I brush another hair out of my eyes. It's three a.m. I should be asleep, like my mom and dad, but I'm not. The breeze whispers by, keeping time with the running current beating against the side of the boat. I hear the splish-splash to the right and left of me. It's not rain, just my neighbors jumping around in the water. I've counted more than 20 shooting stars tonight, as I lay cuddled with my blanket, using my favorite teddy bear as my pillow. But this time, I didn't make any wishes. Most fourteen-year-olds do nothing but make wishes. Not me. But that's because I already got my wish. It took five years and many letters to Santa, but it came true.

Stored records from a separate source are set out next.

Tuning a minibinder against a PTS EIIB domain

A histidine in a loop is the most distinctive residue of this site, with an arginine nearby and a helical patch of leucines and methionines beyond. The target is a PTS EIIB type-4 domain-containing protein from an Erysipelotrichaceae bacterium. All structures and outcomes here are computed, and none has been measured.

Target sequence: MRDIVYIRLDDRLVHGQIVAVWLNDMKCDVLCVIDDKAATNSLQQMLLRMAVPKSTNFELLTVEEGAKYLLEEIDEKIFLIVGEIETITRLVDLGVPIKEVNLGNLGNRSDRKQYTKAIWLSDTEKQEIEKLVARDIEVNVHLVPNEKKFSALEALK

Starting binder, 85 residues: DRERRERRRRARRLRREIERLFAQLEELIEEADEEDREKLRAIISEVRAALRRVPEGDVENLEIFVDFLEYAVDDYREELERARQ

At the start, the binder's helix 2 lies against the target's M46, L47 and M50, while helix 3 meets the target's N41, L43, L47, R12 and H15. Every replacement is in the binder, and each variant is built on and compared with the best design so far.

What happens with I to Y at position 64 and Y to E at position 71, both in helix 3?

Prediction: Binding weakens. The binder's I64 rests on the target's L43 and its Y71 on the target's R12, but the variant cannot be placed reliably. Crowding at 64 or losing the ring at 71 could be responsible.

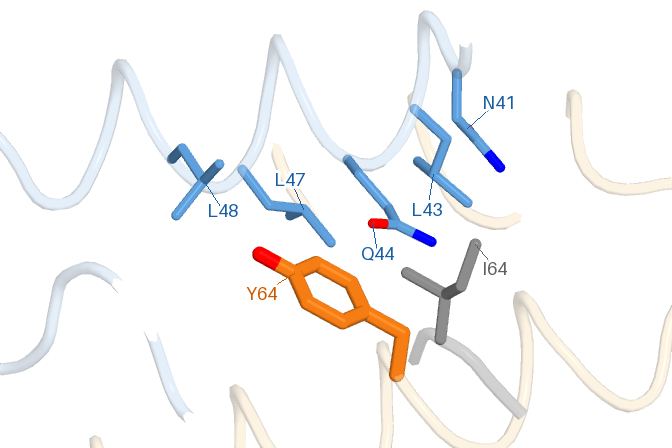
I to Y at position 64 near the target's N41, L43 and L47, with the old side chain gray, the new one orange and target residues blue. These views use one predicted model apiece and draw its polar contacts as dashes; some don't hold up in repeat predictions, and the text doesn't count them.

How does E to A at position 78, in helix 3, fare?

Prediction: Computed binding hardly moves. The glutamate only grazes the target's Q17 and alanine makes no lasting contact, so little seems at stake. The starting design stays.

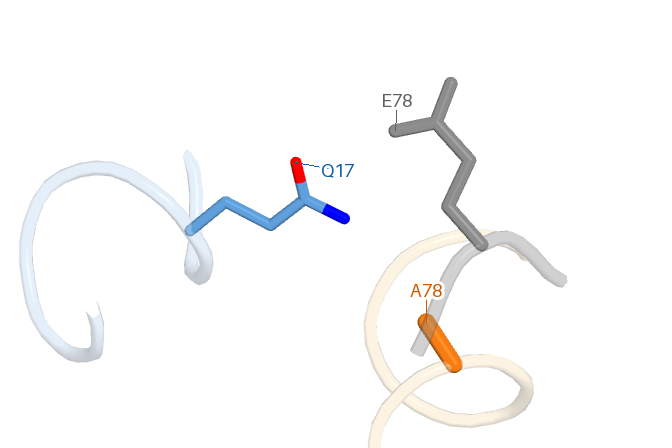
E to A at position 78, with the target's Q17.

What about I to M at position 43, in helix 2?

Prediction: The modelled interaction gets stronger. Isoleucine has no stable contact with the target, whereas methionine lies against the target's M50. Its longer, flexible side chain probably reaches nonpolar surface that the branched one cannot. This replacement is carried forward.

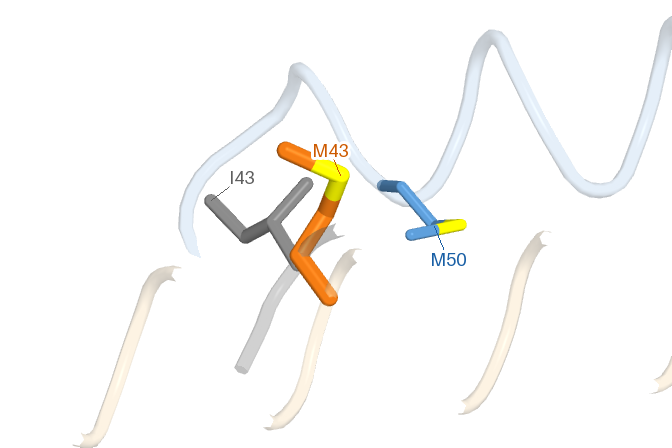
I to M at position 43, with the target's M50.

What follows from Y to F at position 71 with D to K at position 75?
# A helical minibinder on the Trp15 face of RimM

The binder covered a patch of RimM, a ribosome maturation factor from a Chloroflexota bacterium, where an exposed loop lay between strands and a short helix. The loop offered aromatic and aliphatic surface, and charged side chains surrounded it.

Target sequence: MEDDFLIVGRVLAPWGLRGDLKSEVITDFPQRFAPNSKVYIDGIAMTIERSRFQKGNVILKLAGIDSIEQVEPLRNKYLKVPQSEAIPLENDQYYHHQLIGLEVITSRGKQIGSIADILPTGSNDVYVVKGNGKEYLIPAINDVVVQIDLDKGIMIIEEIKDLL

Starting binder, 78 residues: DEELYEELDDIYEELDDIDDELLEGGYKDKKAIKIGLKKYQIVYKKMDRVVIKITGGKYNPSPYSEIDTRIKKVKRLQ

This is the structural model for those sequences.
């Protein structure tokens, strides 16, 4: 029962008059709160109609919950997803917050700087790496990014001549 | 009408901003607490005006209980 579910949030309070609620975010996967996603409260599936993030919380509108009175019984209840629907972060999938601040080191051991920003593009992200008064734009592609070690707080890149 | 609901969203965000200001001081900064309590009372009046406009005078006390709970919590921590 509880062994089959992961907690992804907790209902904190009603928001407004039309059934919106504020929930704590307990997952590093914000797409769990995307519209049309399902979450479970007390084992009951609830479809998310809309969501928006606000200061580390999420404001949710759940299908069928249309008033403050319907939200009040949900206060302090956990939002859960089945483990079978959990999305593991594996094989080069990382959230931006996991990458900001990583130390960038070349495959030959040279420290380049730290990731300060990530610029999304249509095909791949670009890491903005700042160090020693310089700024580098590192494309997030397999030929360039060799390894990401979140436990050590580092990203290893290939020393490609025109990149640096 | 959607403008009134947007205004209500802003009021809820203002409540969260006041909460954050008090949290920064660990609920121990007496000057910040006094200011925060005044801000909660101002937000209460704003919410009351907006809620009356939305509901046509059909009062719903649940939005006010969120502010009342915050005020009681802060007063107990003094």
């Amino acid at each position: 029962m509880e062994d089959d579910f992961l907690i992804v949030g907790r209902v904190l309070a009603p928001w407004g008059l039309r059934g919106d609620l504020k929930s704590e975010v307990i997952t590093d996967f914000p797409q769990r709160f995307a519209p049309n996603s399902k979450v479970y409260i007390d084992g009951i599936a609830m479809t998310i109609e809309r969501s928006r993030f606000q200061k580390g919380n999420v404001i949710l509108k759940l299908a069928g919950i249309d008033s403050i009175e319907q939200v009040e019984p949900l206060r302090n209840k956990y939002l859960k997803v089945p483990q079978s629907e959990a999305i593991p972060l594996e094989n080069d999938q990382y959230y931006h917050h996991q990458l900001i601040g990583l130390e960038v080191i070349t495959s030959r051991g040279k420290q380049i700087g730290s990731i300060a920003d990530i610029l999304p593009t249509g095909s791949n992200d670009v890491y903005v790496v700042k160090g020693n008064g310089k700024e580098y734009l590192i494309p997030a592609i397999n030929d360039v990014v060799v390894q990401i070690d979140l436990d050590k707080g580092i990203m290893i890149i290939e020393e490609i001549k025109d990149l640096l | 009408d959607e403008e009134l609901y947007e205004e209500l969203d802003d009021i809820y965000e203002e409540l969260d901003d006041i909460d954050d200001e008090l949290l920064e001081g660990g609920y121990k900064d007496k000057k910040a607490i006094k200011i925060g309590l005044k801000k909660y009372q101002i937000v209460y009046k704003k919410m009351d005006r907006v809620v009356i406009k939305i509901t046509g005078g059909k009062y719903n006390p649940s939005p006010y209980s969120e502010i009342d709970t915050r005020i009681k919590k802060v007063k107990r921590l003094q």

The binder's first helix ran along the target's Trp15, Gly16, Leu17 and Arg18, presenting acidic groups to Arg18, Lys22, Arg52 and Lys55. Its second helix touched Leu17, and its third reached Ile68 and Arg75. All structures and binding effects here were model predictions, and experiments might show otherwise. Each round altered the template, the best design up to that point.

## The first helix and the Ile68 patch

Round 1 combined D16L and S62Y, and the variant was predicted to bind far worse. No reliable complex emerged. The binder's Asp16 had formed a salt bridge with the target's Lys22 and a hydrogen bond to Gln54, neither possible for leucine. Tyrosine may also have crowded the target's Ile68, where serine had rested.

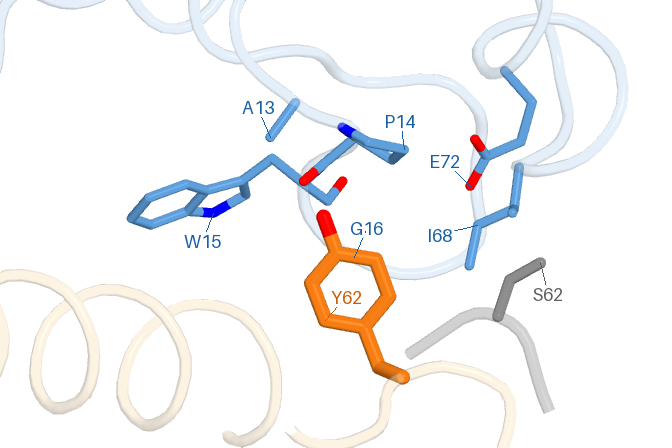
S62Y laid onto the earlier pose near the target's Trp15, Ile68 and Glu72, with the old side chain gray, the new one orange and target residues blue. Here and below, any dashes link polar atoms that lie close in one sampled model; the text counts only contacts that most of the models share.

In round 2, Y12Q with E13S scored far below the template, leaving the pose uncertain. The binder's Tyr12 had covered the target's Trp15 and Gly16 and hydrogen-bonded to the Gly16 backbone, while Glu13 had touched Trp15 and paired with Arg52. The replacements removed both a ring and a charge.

Earlier, my mom was upset with my dad that the air conditioning wasn't working, but it has never bothered me. How could it? I sleep on top of the boat, so I'm always cool and content. Yep, that's right, folks. For the first seven months of my fourteen-year-old life I lived with my mom and dad on a boat. And let's get this straight: we are not talking a yacht or a sailboat, just a small cabin cruiser, which is even smaller when three people have to live in it with no doors between them (except in the bathroom). But when your dream comes true, you don't care much about anything else, not even air conditioning.

I've been on boats since I was two weeks old. It was important to my dad that I experience the finer things in life, like swimming, water-skiing, eating shrimp and such. So, I grew up as a tomboy who would give anything to be in the water. We traveled around as my dad moved our boat or bought new ones in different places. When I was eight, he brought me to Tybee Island.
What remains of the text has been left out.